Long queues and unmanned tills figure at the top of Britons’ list of retail gripes, according to new research today. But there’s so much more to customer dissatisfaction than this. Anyone who’s been dragged out to their nearest High Street on a busy Saturday by their other half will know what it feels like to be an unwilling participant in what is sometimes said to be Britain’s most popular leisure activity - shopping.
Never mind the tedium of walking at snail’s pace through packed and overheated department stores. Or the difficulty of attracting shop assistants who seem to have perfected the 1,000-yard stare. Or the endless hanging around outside fitting rooms while your partner discovers that they’re not a size 12 after all and all the outfits picked have to go back and be replaced with bigger ones.

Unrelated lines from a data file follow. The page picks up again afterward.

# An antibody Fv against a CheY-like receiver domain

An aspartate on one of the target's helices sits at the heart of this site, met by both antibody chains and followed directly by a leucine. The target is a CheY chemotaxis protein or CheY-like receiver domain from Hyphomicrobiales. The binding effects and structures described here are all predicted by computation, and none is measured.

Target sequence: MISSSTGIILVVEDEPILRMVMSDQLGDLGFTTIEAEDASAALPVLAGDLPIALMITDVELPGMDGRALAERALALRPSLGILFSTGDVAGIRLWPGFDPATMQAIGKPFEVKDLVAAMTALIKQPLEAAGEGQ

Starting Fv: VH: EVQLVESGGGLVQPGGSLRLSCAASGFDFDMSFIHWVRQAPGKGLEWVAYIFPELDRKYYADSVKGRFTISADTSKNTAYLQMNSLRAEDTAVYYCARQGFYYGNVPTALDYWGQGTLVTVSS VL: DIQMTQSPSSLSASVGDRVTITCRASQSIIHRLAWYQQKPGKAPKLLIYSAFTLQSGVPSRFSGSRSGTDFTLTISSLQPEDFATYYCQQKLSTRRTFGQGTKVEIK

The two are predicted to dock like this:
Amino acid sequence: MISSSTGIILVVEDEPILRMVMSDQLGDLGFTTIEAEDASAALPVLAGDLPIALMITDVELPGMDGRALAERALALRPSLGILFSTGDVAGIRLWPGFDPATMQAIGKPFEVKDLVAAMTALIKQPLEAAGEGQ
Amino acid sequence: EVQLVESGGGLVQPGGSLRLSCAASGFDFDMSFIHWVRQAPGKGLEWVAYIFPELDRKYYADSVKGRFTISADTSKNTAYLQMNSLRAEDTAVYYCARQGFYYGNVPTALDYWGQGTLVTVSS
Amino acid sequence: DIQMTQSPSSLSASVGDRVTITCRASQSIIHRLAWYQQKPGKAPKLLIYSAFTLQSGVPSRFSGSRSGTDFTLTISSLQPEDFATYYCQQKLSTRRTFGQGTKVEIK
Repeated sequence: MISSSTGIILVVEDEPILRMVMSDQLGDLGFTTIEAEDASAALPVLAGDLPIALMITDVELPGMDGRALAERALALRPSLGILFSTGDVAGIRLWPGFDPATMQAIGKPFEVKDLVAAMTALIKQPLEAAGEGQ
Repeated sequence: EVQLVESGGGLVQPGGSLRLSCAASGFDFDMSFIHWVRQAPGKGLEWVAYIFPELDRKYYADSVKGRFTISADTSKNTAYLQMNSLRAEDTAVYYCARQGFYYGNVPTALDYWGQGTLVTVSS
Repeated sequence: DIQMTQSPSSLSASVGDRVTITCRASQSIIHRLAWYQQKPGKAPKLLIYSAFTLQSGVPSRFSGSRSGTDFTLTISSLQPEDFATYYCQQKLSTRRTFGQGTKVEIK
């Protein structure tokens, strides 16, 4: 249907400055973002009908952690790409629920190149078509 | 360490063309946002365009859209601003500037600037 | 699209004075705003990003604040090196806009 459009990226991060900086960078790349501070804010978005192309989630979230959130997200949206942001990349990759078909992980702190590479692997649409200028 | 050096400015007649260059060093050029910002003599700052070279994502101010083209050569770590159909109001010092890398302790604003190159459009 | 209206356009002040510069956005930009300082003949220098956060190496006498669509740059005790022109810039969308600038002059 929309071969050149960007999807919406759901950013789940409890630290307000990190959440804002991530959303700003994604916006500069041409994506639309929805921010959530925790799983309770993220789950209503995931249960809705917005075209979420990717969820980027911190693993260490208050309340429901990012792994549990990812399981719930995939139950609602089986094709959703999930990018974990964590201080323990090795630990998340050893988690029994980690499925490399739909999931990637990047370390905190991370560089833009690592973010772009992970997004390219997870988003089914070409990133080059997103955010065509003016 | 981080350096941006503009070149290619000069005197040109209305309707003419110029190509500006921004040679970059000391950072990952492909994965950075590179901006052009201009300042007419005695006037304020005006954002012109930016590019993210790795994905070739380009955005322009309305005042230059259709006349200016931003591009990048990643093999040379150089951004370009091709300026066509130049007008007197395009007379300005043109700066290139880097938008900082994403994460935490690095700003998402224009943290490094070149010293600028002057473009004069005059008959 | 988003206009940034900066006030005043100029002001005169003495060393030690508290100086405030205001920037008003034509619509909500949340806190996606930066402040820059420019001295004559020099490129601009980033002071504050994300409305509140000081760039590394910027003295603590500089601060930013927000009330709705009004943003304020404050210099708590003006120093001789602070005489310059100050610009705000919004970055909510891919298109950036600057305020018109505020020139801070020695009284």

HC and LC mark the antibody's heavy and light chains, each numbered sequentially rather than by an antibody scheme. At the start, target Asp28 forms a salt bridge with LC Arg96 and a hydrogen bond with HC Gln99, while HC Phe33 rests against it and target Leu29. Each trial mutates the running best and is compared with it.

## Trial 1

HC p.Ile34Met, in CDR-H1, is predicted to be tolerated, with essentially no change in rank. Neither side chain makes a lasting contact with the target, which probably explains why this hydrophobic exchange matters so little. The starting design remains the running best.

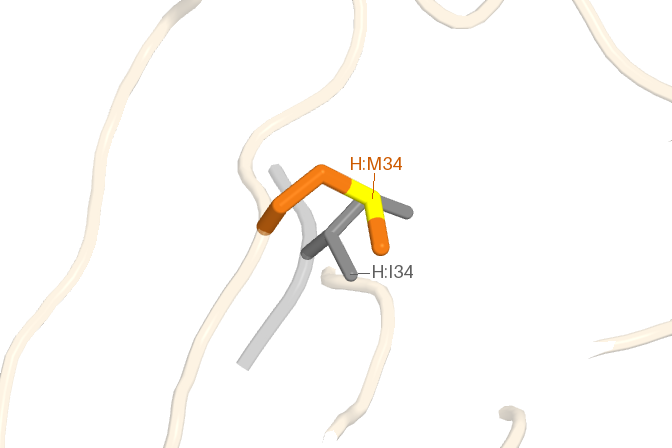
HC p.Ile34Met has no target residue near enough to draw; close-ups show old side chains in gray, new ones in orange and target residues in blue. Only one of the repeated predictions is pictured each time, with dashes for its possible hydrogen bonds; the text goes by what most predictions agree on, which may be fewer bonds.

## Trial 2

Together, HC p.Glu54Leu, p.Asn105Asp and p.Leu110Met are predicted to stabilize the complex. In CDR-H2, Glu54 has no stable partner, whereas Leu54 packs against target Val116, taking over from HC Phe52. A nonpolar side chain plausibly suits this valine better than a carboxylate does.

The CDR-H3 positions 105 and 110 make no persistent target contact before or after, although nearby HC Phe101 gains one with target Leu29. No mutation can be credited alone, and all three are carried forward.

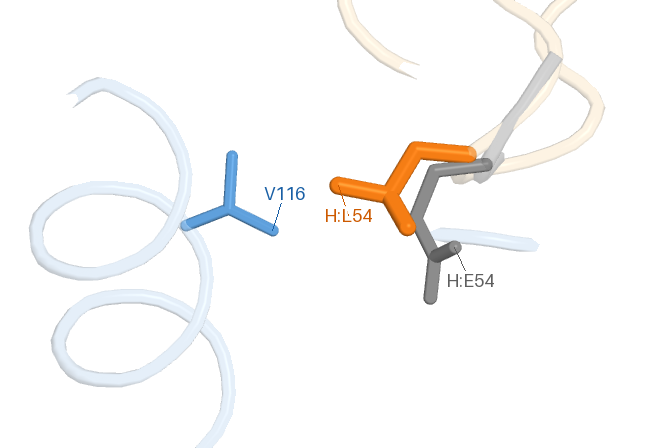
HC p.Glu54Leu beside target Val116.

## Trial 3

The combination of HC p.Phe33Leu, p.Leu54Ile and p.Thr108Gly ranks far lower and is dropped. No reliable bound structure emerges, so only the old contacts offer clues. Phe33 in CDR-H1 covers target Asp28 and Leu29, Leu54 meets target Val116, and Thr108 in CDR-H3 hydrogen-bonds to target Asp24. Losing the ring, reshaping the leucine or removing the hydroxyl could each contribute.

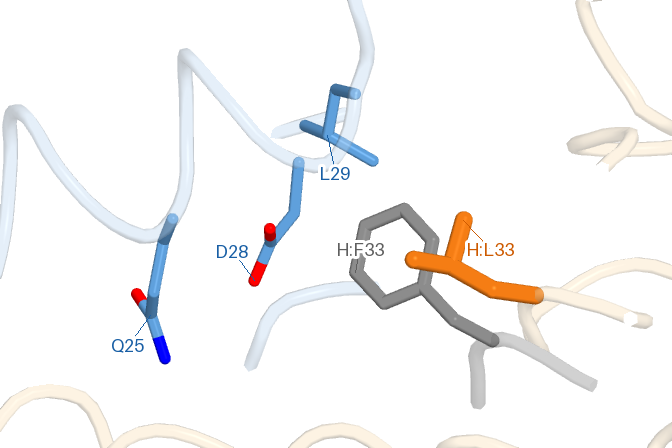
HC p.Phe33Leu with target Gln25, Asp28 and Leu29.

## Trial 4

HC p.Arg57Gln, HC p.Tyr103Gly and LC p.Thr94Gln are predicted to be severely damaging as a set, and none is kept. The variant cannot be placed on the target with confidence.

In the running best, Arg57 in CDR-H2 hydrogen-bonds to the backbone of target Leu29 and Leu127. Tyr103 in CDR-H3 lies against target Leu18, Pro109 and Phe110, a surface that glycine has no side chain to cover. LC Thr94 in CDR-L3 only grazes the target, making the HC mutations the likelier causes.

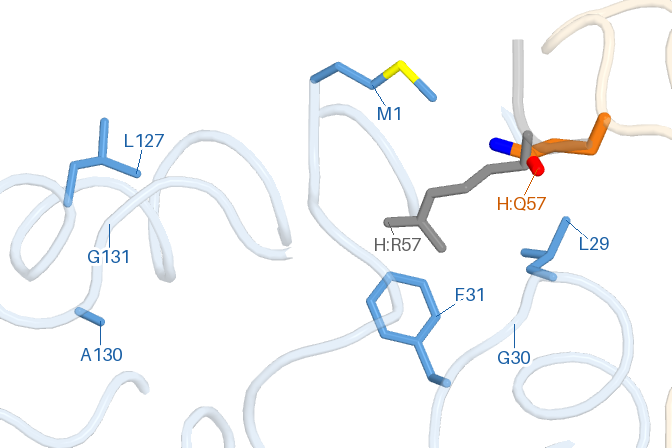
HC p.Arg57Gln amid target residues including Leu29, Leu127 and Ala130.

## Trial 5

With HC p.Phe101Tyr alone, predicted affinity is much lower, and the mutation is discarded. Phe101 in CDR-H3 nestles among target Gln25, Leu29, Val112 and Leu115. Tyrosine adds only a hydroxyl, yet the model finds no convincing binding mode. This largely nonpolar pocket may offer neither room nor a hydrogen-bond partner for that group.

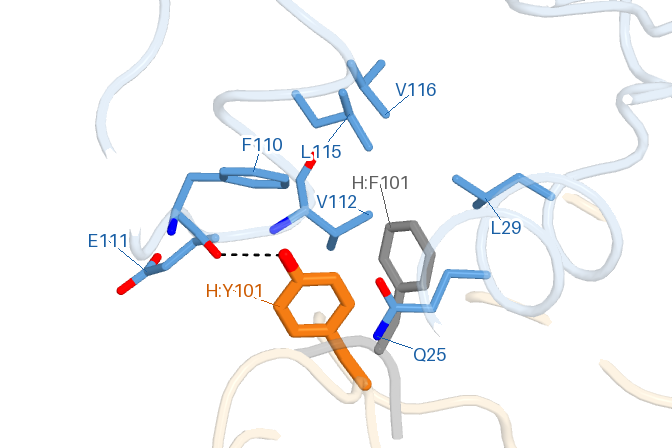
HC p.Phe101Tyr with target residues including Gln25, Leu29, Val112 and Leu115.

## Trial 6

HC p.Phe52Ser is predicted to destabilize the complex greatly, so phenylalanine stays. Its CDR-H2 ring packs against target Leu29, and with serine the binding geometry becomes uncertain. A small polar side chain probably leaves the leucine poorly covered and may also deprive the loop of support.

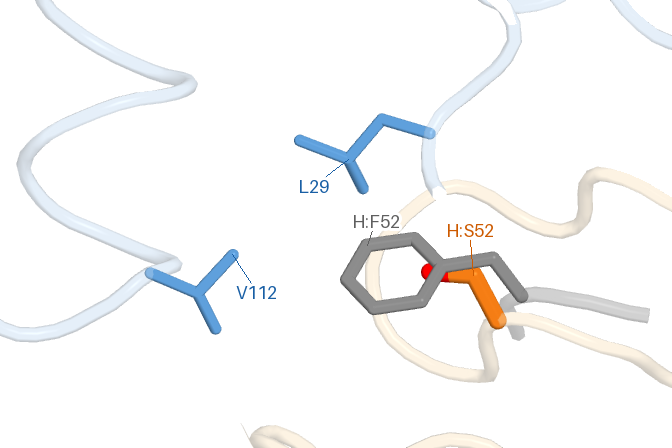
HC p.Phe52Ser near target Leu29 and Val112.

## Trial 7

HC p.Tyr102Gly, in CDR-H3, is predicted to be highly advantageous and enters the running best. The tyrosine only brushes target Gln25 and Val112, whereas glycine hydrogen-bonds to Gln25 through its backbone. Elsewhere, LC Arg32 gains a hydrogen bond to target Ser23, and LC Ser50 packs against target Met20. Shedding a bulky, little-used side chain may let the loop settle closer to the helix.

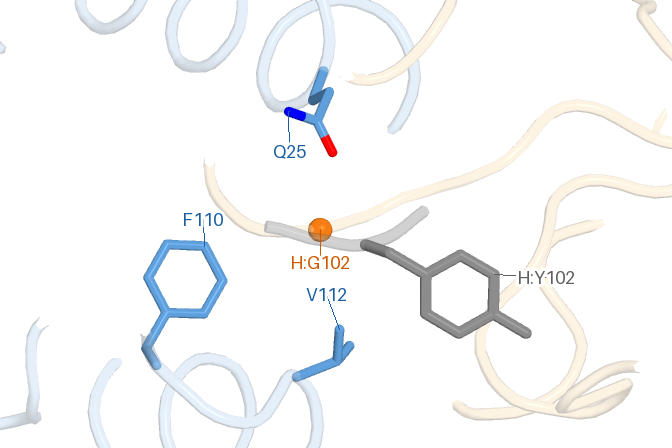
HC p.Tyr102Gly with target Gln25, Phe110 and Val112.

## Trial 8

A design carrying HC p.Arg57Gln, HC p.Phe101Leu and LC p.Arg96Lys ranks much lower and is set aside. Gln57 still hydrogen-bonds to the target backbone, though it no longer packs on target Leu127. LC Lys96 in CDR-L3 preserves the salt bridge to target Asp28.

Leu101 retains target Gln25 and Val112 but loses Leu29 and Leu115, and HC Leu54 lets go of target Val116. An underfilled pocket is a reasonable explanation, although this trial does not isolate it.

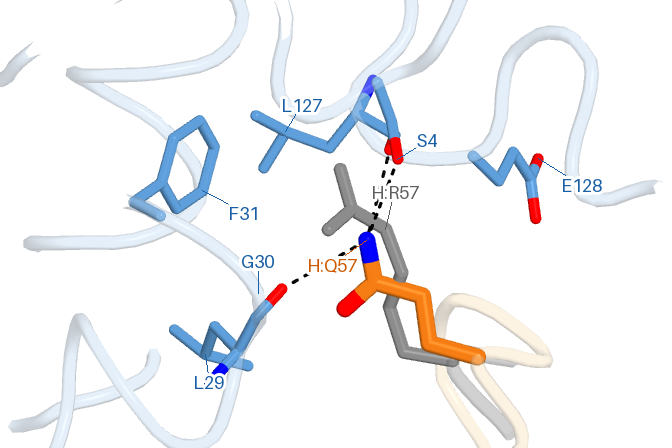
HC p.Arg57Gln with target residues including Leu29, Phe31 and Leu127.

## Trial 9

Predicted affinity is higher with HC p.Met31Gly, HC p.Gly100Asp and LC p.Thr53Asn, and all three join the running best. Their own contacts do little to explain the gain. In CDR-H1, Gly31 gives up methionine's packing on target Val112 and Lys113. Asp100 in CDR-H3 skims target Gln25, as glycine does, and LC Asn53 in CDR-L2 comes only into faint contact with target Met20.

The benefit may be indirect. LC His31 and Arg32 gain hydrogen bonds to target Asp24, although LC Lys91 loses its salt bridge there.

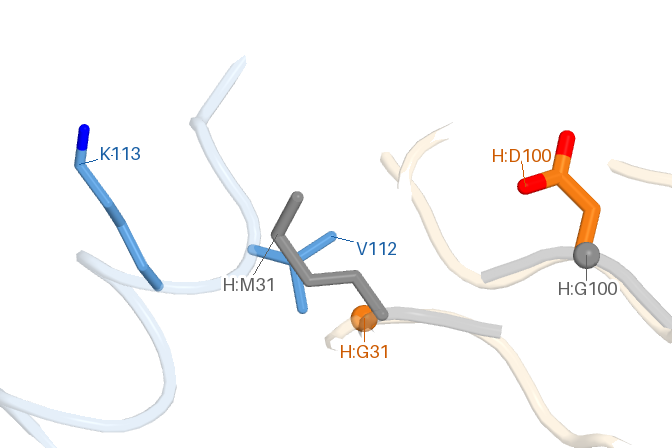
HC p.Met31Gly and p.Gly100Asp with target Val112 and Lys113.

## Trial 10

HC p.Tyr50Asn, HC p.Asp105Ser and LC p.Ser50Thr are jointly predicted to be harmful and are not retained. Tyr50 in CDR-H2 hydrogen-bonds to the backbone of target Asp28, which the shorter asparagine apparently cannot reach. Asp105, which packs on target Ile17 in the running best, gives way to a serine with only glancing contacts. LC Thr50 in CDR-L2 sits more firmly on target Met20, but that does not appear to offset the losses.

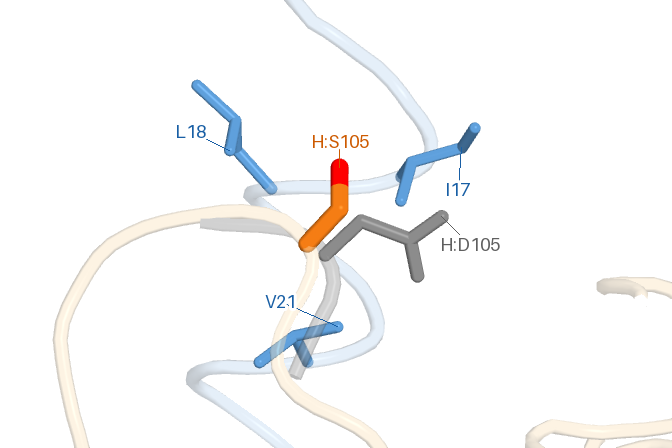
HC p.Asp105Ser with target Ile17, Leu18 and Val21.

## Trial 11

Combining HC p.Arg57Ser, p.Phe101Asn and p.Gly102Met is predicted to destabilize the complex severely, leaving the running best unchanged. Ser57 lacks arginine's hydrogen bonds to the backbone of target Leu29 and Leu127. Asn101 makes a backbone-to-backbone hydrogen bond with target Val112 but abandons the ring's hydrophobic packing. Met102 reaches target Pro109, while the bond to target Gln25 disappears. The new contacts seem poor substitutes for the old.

No, it’s just the fraught nature of it all. The long queue to get into the multi-storey car park and the extended delay when you want to get out thanks to the fact that there’s only one pay machine in operation which will invariably cost you extra in parking charges.
The way you are assailed with loud, pumping rock music in practically every shop, inflicted with surly teenaged Saturday staff who simultaneously know everything and nothing at all. And the long, long wait to pay while the person in front struggles to remember their PIN at the cash till. Not to mention the virtual bombardment of ‘closing down sale’ messages, charity muggers and middle-aged women with clipboards who want to stop you at every corner for their ‘quick little survey’.
There’s no escape even when you’ve finished shopping. Want a quiet drink or a bite to eat? Bad luck. You can try one of the identikit ex-bank premises that now offer 24/7 drinking venues, complete with the obligatory crowd of unreformed puffers loitering outside. Or you can take pot luck in a pseudo French-style pavement cafe with a curly sandwich and over-priced cappucino.
There’s simply no escape from the hordes. Even the retreat back home in the car will be to no avail, stuck as you will be in a bumper-to-bumper traffic jam all the way out of the town centre. Get back and sigh with relief only to listen to the plaintive cries of regret as your partner recounts the list of stores that we just didn’t have time to get around to and the dreaded words - ‘never mind, we can always pop back tomorrow’.
For, truly, on the seventh day man has no rest.